In an exemplary embodiment, the PSA UPF may be further configured to execute one or more of the congestion indication techniques described herein, and/or adjust the congestion window of the application server based on feedback from the one or more paths of the plurality of paths. In some embodiments, a PDU switching policy may be advantageously configured to switch to/from L4S-enabled from/to L4S-disabled, and/or to switch to/from a UPF-based ECN marking to an access network-based ECN marking.

Exemplary embodiments of PDU systems and methods for PDU set handling and extended reality application support are described above in detail. The several examples above are described with respect to dual connectivity/DualQ and L4S functionality, but the person of ordinary skill in the art will understand that the principles herein are not exclusive of such conventional technologies or other developing standards. The systems and methods of this disclosure though, are not limited to only the specific embodiments described herein, but rather, the components and/or steps of their implementation may be utilized independently and separately from other components and/or steps described herein.

Although specific features of various embodiments may be shown in some drawings and not in others, this is for convenience only. In accordance with the principles of the systems and methods described herein, any feature of a drawing may be referenced or claimed in combination with any feature of any other drawing.

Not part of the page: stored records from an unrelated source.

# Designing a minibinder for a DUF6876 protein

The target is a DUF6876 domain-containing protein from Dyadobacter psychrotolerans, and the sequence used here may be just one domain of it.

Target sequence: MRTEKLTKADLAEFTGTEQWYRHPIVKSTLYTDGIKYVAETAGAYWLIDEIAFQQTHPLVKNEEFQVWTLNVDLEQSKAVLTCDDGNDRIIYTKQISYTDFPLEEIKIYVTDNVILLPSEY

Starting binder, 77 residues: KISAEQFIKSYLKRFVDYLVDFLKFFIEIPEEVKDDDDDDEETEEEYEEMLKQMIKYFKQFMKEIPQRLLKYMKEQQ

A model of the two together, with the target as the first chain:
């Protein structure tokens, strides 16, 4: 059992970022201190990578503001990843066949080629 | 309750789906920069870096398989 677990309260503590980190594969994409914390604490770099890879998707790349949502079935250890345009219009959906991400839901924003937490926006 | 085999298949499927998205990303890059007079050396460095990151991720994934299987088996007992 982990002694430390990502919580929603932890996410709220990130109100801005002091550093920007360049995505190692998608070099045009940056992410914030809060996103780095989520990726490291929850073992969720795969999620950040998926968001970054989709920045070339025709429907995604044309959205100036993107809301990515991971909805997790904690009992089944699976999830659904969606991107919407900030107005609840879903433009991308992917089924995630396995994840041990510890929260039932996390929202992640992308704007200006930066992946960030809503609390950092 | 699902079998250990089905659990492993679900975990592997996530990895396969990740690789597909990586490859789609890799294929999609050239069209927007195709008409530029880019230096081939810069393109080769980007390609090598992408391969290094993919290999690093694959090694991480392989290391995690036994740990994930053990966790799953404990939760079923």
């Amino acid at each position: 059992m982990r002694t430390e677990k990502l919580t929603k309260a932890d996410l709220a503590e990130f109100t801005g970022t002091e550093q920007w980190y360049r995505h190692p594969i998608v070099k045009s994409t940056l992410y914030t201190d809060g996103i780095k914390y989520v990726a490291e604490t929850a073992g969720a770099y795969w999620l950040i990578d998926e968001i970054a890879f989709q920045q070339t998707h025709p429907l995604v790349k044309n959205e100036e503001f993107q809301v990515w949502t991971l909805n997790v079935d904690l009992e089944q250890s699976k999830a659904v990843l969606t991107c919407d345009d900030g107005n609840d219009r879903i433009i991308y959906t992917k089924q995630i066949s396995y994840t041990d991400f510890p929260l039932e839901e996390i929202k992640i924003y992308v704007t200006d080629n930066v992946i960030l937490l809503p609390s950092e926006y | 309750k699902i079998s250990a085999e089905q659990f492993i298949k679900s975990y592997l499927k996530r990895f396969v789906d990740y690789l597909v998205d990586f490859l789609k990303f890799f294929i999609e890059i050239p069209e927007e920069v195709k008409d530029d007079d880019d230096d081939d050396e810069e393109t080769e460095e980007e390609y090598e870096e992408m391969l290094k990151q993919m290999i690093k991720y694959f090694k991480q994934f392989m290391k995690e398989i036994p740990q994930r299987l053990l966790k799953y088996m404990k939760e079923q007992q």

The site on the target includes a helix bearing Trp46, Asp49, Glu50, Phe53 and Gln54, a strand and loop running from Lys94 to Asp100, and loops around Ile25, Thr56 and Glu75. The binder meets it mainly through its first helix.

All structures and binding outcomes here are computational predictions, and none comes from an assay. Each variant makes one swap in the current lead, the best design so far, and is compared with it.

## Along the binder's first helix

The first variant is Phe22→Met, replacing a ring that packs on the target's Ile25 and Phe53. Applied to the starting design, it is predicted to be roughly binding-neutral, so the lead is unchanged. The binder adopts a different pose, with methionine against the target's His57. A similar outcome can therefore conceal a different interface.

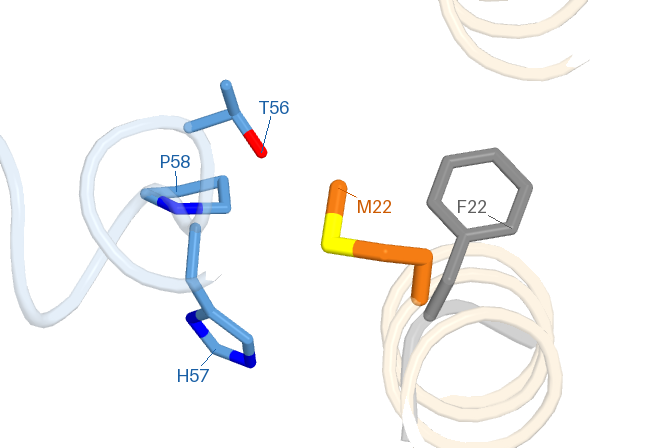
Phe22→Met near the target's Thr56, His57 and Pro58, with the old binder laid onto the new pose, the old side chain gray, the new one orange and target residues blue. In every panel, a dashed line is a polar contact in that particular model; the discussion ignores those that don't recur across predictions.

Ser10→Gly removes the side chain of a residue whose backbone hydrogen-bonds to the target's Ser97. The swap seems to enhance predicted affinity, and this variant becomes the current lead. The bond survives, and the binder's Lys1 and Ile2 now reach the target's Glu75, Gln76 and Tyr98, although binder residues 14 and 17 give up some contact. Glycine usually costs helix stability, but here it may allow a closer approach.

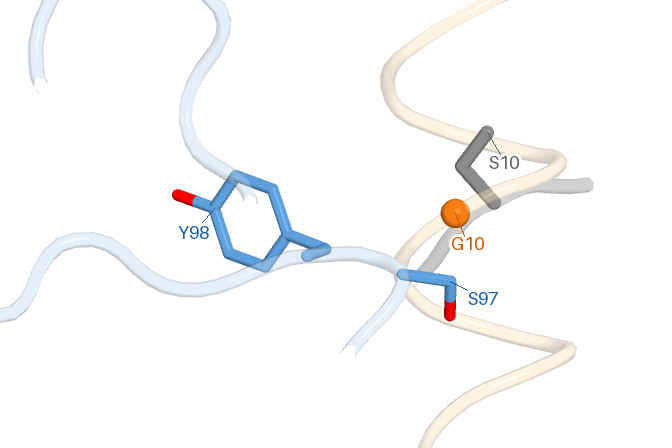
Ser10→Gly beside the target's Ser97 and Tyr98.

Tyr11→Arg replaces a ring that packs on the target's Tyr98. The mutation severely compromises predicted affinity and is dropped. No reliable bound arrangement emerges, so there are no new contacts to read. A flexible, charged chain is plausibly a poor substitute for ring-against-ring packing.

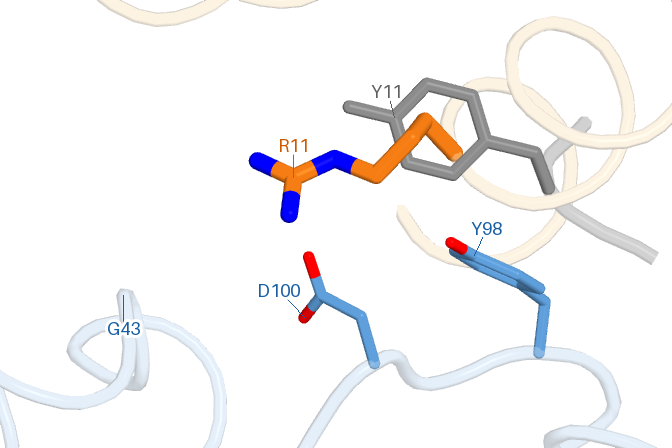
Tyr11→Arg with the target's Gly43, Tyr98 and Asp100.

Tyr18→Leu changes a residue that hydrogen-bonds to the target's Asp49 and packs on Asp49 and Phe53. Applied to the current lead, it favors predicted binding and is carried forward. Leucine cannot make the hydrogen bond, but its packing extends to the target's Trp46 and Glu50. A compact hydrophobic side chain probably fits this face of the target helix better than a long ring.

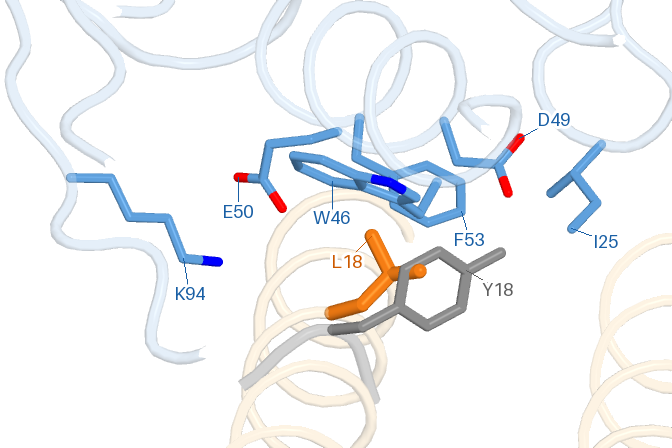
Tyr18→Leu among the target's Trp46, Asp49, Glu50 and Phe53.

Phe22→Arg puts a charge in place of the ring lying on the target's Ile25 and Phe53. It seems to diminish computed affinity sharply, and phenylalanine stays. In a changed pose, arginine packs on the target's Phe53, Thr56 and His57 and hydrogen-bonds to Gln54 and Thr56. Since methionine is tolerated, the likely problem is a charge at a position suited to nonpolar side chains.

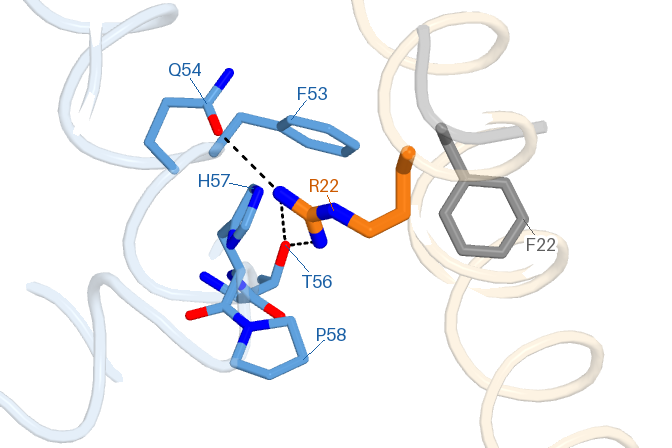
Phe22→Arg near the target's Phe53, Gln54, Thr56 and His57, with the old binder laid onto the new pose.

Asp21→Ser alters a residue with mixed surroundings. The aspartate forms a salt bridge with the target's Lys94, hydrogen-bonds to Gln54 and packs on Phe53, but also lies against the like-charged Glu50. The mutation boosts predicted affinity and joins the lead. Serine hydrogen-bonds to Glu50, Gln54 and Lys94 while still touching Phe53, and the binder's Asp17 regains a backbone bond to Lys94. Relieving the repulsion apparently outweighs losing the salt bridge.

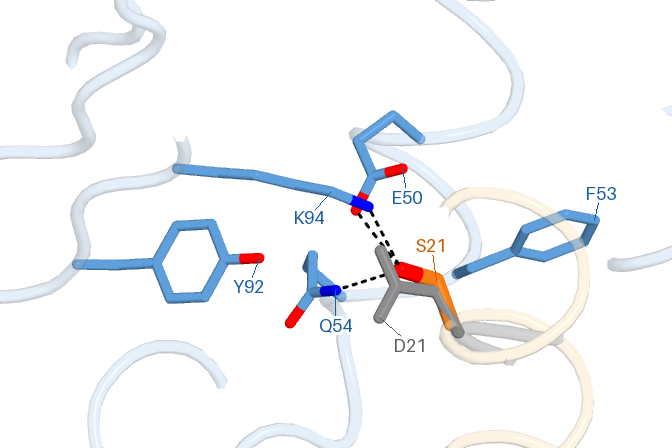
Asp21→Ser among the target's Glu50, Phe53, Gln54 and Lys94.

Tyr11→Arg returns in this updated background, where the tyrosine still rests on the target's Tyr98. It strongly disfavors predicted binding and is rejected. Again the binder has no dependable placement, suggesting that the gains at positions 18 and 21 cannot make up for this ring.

Some embodiments involve the use of one or more electronic or computing devices. Such devices typically include a processor, processing device, or controller, such as a general purpose central processing unit (CPU), a graphics processing unit (GPU), a microcontroller, a reduced instruction set computer (RISC) processor, an application specific integrated circuit (ASIC), a programmable logic circuit (PLC), a programmable logic unit (PLU), a field programmable gate array (FPGA), a digital signal processing (DSP) device, and/or any other circuit or processing device capable of executing the functions described herein. The methods described herein may be encoded as executable instructions embodied in a computer readable medium, including, without limitation, a storage device and/or a memory device. Such instructions, when executed by a processing device, cause the processing device to perform at least a portion of the methods described herein. The above examples are exemplary only, and thus are not intended to limit in any way the definition and/or meaning of the term processor and processing device.

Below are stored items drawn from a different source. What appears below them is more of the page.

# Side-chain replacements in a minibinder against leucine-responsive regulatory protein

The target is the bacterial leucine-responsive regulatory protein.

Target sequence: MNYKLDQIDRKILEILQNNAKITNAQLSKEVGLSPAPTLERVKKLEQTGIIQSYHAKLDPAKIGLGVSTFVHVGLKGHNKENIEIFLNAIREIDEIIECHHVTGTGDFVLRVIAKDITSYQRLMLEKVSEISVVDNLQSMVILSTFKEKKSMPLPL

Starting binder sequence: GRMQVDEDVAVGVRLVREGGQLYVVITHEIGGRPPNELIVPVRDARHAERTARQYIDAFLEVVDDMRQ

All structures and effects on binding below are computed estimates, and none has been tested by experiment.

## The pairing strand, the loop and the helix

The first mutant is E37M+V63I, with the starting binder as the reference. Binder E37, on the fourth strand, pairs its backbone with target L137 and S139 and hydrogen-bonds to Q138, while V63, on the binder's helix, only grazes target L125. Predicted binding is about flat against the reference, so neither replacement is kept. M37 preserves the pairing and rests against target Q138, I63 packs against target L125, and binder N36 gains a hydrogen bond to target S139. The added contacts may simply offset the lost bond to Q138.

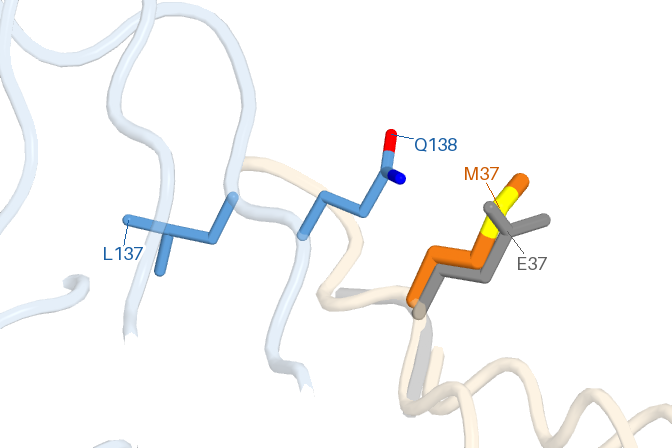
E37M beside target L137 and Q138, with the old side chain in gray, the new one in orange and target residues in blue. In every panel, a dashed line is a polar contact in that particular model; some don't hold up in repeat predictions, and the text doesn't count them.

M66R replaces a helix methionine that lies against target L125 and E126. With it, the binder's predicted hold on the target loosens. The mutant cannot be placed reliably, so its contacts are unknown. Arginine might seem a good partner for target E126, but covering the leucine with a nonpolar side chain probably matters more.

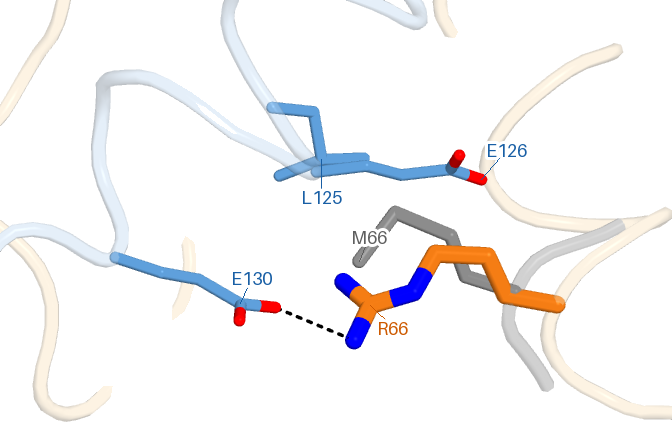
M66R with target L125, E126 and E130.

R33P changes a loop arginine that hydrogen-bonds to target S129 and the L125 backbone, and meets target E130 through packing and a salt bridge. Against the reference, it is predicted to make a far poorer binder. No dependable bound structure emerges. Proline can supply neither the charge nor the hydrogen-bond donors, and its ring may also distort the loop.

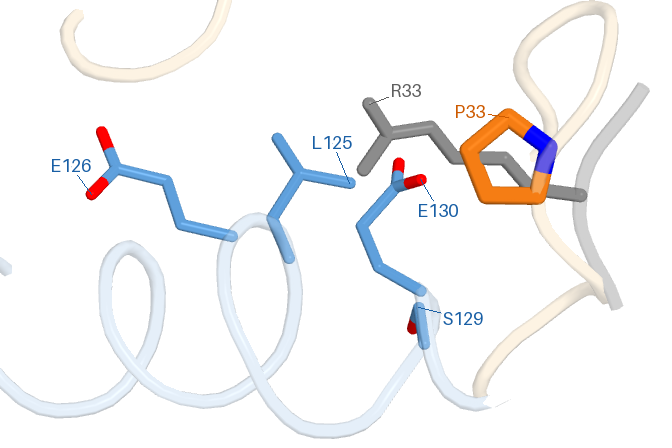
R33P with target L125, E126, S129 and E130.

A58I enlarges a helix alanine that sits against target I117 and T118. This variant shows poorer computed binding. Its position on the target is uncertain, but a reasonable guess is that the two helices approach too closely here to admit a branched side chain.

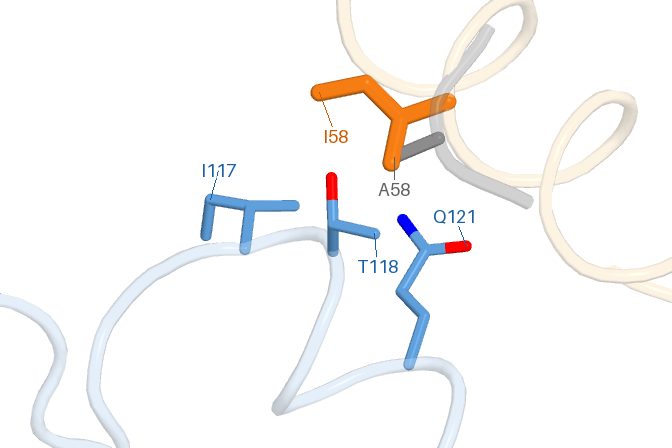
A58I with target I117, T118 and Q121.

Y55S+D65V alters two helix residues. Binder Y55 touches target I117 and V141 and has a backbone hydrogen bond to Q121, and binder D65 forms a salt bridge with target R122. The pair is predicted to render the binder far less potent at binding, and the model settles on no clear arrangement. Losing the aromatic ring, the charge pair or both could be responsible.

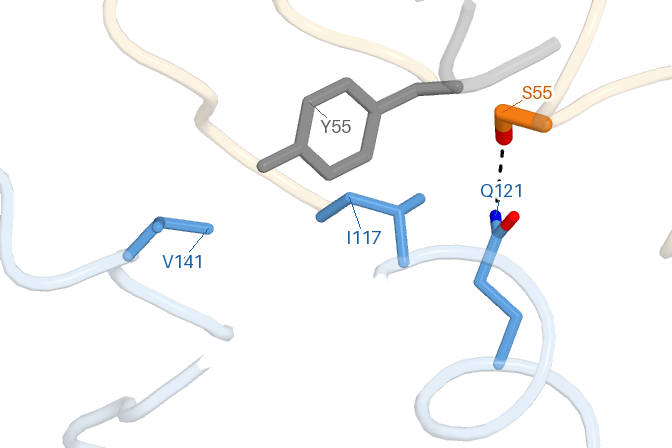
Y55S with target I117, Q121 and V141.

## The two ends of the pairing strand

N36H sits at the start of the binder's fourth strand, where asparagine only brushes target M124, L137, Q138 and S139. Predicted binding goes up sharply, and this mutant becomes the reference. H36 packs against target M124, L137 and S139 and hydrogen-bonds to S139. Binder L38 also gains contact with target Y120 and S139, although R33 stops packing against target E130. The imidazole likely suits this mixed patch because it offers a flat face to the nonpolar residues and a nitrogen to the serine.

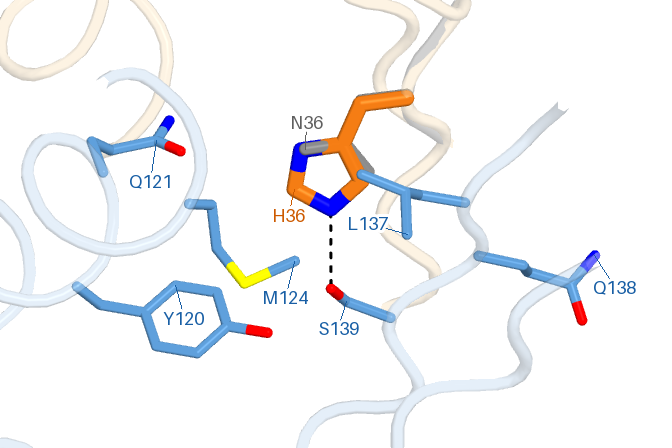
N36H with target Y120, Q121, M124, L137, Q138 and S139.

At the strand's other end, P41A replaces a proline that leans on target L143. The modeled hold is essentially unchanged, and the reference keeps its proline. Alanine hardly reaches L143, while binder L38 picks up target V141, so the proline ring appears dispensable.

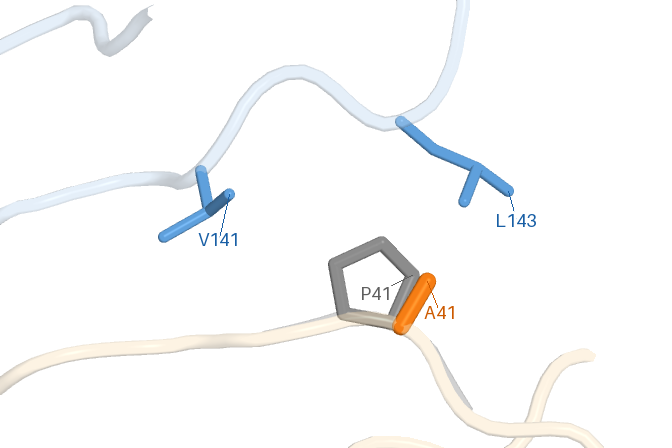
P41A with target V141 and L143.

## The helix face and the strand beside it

The computer-implemented methods discussed herein may include additional, less, or alternate actions, including those discussed elsewhere herein. The methods may be implemented via one or more local or remote processors, transceivers, servers, and/or sensors, and/or via computer-executable instructions stored on non-transitory computer-readable media or medium.

Additionally, the computer systems discussed herein may include additional, less, or alternate functionality, including that discussed elsewhere herein. The computer systems discussed herein may include or be implemented via computer-executable instructions stored on non-transitory computer-readable media or medium.

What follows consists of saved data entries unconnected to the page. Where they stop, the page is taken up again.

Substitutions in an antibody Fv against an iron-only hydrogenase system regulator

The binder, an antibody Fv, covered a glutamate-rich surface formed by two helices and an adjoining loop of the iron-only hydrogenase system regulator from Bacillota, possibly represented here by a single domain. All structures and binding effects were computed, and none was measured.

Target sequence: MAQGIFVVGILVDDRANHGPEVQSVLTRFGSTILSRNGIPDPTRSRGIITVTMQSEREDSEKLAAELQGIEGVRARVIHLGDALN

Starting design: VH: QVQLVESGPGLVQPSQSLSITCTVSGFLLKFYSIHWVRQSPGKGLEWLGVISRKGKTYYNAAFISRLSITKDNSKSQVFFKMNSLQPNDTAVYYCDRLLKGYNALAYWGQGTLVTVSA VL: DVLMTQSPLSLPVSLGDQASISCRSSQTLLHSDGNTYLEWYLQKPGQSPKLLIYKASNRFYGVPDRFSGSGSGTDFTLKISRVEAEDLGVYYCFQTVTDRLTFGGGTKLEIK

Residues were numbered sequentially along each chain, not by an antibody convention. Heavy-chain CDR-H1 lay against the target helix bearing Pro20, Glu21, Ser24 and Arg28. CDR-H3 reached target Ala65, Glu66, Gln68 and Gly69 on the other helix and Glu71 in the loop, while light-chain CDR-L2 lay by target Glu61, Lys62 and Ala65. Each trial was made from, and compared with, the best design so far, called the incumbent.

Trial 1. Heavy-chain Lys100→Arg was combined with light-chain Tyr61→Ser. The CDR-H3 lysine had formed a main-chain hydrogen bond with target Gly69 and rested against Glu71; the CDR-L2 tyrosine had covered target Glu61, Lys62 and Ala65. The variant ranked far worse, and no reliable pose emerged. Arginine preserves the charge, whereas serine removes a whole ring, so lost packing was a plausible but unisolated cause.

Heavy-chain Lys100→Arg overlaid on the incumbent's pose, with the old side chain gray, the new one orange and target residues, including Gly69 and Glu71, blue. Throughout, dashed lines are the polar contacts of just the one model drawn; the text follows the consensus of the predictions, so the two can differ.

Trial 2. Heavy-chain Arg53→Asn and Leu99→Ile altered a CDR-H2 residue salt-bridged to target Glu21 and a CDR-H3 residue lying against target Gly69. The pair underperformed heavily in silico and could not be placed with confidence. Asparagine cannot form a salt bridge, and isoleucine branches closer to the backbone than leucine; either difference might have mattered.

This written description uses examples to disclose the embodiments, including the best mode, and also to enable any person skilled in the art to practice the embodiments, including making and using any devices or systems and performing any incorporated methods. The patentable scope of the disclosure is defined by the claims, and may include other examples that occur to those skilled in the art. Such other examples are intended to be within the scope of the claims if they have structural elements that do not differ from the literal language of the claims, or if they include equivalent structural elements with insubstantial differences from the literal language of the claims.